Murray operates five large underground mines in West Virginia, along with the Century Mine in Ohio, as well as mines in Pennsylvania, Illinois, Kentucky, Utah and the nation of Columbia. The Mountain State operations include the Ohio County Mine, the Marshall County Mine, the Marion County Mine, the Monongalia County Mine and the Harrison County Mine.

Murray said his company likely will mine about 72 million tons this year, with 69 million of that coming from his U.S. mines.

“Electricity costs around the world have skyrocketed,” he said. “The export markets will be good for American coal.”

Raney said 30 percent o 35 percent of coal mined in West Virginia is exported to countries such as India, Brazil, Ukraine, the United Kingdom and the Netherlands.

“It’s good. Some people are realizing they cannot do it with just so-called green power,” Raney said.

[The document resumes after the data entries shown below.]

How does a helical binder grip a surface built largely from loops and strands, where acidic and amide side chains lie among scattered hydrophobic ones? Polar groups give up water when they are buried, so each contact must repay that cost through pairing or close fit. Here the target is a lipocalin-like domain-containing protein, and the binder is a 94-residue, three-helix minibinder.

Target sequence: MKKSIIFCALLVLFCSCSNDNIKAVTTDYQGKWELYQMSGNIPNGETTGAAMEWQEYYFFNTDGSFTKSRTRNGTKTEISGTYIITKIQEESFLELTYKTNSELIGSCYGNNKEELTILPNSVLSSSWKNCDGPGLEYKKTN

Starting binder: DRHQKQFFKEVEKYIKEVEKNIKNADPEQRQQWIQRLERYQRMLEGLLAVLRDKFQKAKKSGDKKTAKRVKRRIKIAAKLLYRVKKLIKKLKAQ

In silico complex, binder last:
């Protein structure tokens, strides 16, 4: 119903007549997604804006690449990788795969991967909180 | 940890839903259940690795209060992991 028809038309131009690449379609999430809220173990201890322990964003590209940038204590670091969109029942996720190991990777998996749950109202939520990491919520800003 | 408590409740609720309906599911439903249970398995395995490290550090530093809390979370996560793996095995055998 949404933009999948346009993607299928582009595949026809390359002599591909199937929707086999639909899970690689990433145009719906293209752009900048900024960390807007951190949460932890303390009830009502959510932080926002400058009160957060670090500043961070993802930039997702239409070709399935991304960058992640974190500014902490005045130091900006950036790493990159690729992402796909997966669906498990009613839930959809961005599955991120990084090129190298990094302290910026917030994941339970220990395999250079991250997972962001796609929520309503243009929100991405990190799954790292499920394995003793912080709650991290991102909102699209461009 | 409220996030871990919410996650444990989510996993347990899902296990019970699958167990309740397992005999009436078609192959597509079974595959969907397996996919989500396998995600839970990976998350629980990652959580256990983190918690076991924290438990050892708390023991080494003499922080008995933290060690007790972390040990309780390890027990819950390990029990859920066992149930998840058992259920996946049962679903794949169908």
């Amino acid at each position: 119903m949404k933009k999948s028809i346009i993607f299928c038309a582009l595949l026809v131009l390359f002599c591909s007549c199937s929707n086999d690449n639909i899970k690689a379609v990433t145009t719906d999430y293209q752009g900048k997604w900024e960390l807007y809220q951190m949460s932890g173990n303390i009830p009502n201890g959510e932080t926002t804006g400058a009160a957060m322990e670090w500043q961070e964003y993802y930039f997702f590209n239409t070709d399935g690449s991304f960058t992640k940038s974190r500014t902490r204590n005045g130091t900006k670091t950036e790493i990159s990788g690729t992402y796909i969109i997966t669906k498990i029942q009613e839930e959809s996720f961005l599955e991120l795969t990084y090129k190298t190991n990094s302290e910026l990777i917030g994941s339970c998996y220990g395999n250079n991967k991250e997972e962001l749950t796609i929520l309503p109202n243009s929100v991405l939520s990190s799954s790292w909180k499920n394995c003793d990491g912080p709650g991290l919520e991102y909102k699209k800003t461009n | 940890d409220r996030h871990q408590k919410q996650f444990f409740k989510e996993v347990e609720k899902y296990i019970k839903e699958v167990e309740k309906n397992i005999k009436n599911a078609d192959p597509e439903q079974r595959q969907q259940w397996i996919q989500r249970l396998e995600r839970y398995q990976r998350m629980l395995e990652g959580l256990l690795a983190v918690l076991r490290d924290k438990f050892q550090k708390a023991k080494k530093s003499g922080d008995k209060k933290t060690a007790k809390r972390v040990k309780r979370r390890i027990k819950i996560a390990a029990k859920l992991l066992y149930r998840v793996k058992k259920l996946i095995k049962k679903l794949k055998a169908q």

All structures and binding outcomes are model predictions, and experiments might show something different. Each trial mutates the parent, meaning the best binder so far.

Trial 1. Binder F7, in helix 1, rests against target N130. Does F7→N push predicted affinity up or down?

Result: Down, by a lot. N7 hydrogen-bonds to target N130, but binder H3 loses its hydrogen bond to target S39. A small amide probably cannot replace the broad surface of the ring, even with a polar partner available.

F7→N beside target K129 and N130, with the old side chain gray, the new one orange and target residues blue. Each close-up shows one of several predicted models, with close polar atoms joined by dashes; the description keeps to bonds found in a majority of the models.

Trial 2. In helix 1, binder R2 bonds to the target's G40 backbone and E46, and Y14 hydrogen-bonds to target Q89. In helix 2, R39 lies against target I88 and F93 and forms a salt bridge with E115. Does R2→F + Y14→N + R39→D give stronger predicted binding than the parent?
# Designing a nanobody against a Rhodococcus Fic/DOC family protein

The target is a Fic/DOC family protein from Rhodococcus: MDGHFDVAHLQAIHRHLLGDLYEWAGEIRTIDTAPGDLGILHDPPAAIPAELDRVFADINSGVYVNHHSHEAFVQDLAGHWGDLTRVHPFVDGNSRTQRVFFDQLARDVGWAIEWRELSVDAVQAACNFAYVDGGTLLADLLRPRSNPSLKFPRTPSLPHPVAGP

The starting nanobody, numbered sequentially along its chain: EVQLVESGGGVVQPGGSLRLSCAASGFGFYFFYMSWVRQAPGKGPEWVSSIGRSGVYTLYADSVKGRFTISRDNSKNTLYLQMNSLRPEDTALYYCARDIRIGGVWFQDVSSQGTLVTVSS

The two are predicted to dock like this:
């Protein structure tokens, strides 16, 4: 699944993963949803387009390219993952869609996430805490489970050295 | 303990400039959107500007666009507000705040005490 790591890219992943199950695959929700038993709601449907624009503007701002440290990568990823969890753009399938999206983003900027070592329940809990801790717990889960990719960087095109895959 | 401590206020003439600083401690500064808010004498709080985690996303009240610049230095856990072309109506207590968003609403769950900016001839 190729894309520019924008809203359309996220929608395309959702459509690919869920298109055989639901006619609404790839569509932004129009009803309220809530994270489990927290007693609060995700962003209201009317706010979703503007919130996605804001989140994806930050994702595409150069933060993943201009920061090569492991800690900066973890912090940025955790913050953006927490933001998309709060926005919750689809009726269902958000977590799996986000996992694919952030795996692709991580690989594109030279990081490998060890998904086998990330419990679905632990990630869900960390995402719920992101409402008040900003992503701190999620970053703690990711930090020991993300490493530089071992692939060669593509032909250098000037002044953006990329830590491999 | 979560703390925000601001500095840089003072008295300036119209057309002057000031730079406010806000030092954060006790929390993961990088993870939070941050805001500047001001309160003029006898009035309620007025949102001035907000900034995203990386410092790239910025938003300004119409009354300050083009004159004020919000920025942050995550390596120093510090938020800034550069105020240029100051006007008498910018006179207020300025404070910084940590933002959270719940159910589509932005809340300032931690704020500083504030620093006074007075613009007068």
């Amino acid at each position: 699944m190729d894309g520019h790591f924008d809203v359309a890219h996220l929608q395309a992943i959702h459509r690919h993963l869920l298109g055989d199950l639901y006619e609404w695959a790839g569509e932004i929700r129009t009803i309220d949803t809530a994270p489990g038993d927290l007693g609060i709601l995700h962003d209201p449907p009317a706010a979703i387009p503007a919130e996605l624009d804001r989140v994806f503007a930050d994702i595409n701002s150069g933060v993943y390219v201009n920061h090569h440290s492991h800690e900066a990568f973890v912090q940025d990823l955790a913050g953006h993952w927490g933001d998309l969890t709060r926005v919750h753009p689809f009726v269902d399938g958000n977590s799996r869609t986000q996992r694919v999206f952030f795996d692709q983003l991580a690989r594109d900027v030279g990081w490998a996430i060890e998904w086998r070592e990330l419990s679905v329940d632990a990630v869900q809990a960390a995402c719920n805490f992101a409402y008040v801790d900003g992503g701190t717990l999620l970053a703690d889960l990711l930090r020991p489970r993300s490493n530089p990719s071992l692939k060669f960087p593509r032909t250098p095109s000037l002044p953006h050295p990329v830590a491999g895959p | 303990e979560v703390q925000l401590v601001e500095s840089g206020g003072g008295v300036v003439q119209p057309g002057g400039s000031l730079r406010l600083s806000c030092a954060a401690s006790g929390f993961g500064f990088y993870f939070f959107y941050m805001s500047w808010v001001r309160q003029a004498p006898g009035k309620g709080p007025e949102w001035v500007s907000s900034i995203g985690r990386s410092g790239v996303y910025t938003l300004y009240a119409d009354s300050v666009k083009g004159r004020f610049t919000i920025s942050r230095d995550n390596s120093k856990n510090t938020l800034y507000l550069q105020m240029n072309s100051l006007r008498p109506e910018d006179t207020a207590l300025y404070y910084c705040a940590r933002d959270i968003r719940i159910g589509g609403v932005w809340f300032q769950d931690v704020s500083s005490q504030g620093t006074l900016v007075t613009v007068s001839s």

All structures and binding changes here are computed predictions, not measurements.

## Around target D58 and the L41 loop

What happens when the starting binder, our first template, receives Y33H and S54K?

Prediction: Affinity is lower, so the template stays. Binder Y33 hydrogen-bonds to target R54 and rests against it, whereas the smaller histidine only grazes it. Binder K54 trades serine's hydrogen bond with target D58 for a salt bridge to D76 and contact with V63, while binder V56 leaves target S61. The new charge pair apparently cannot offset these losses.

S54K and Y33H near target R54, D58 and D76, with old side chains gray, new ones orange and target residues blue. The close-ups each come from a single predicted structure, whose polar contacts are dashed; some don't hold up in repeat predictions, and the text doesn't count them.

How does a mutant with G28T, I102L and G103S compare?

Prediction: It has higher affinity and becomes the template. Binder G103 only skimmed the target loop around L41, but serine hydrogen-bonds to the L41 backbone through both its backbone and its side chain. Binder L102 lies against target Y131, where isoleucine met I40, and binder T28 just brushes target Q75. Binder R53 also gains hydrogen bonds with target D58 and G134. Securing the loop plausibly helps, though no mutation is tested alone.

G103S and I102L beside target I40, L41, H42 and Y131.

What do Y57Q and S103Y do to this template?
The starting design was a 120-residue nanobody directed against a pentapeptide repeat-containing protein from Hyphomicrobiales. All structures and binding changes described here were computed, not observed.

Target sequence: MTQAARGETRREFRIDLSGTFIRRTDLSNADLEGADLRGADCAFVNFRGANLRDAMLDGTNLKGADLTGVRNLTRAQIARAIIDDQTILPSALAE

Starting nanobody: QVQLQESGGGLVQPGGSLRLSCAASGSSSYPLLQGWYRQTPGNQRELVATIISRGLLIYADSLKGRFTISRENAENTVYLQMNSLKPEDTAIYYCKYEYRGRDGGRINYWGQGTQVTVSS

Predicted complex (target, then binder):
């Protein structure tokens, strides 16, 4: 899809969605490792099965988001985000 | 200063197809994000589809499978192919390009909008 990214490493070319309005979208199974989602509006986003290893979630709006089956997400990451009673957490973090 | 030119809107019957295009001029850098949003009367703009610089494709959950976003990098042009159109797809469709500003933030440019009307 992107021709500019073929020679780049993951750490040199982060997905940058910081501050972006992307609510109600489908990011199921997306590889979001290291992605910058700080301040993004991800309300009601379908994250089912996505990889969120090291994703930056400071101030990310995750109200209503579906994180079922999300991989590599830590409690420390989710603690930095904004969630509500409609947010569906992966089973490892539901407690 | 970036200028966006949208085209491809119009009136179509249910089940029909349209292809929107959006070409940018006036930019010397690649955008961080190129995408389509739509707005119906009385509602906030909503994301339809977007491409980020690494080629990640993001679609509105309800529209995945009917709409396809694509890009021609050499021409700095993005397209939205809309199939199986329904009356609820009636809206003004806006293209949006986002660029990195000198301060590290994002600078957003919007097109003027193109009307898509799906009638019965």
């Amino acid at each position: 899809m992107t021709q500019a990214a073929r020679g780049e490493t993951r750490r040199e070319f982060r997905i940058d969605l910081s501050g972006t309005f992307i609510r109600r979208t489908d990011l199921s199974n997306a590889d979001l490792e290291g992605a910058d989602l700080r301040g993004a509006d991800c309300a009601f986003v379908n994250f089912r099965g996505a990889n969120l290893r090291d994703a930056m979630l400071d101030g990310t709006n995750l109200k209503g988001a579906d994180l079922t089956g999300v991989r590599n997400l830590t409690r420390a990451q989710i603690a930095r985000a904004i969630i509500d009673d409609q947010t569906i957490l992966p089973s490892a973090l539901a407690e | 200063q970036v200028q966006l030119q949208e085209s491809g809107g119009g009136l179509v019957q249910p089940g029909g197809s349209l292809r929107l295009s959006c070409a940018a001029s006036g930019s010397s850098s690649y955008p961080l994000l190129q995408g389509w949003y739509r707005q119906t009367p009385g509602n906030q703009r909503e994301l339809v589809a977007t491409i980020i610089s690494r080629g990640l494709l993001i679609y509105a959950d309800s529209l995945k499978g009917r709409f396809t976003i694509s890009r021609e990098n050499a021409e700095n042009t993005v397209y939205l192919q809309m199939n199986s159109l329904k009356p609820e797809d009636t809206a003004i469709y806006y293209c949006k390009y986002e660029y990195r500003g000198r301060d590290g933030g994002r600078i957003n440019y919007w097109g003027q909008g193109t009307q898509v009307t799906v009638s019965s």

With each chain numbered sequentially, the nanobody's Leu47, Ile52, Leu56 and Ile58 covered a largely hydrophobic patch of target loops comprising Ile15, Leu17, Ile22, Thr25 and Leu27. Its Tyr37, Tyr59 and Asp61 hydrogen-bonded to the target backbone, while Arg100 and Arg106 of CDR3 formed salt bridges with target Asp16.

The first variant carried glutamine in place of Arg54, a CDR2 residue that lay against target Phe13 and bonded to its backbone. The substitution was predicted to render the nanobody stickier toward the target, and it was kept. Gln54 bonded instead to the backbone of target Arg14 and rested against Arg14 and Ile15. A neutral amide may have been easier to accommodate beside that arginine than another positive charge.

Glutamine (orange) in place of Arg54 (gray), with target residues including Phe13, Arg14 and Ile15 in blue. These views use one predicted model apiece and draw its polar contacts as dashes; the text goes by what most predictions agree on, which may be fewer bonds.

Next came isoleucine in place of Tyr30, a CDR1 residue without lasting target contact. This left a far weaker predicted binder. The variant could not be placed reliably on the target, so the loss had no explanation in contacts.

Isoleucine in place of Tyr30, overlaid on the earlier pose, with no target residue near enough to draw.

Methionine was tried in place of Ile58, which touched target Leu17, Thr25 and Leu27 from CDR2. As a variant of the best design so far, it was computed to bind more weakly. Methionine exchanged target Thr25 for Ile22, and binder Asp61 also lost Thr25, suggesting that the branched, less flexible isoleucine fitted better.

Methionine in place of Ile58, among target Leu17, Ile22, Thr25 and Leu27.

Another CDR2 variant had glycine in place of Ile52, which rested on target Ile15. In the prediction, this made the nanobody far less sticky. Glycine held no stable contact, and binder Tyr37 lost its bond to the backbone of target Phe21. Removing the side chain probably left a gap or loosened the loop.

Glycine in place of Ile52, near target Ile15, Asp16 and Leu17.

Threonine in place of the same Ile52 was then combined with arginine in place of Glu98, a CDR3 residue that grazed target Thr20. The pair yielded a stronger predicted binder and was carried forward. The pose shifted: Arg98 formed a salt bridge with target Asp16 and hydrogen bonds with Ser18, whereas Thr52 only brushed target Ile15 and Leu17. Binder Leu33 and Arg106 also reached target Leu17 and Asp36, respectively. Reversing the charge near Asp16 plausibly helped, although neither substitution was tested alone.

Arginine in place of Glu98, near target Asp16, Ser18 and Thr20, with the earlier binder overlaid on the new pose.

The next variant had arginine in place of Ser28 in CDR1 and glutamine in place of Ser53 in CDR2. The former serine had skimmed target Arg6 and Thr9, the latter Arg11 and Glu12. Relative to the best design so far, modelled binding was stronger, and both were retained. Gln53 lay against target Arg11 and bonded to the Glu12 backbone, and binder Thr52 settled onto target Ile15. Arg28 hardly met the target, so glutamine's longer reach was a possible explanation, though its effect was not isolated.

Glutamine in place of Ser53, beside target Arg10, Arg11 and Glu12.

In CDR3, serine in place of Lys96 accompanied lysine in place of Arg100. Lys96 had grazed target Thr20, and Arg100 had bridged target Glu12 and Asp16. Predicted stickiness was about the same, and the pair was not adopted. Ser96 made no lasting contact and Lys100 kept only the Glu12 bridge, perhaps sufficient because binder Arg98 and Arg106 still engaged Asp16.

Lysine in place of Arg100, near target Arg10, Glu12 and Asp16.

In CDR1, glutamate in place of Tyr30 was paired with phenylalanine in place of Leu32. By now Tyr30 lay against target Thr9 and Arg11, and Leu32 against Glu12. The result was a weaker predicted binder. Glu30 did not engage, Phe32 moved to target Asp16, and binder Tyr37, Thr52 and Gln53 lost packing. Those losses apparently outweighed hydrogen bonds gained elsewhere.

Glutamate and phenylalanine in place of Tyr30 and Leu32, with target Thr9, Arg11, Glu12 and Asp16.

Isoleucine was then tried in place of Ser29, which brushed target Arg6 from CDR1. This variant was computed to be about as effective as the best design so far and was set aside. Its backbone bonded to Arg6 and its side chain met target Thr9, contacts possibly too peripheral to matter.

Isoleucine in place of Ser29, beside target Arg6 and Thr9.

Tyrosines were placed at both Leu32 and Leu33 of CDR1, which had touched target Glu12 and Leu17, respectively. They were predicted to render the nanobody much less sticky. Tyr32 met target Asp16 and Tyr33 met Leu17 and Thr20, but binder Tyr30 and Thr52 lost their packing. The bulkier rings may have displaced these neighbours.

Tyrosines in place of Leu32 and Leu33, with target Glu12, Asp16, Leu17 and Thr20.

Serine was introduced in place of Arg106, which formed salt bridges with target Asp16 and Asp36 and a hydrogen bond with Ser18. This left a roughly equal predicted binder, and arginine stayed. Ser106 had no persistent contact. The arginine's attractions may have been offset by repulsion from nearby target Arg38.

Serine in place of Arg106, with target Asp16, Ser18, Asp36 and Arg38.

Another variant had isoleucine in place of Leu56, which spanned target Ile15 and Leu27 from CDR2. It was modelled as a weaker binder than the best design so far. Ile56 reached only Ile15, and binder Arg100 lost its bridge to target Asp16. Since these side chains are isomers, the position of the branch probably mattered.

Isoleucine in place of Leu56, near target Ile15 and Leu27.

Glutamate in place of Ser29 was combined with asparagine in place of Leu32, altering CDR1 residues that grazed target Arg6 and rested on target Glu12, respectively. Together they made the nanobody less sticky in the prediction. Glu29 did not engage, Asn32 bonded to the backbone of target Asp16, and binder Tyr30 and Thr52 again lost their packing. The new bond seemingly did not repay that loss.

“You cannot store sunshine at a power plant. You cannot store wind at a power plant. You cannot even store natural gas at a power plant. Coal is a solid hydrocarbon that can be stored at the plant,” Murray added.

Natural gas impact

Relatively low natural gas prices — partially attributable to fracking in the Marcellus and Utica shale — continue to allow the fuel to gain market share in electricity generation. According to the U.S. Energy Information Administration, 2016 was the first year that natural gas led coal in terms of electricity, as 34 percent of the nation’s power last year came from natural gas.

The agency also states that since 2002, U.S. power producers added 228 gigawatts of natural gas electricity, while only retiring 54 gigawatts — a net gain of 174 gigawatts. By contrast, 53 gigawatts of coal fired power have shut down during that time, with only 20 gigawatts added — a net loss of 33 gigawatts.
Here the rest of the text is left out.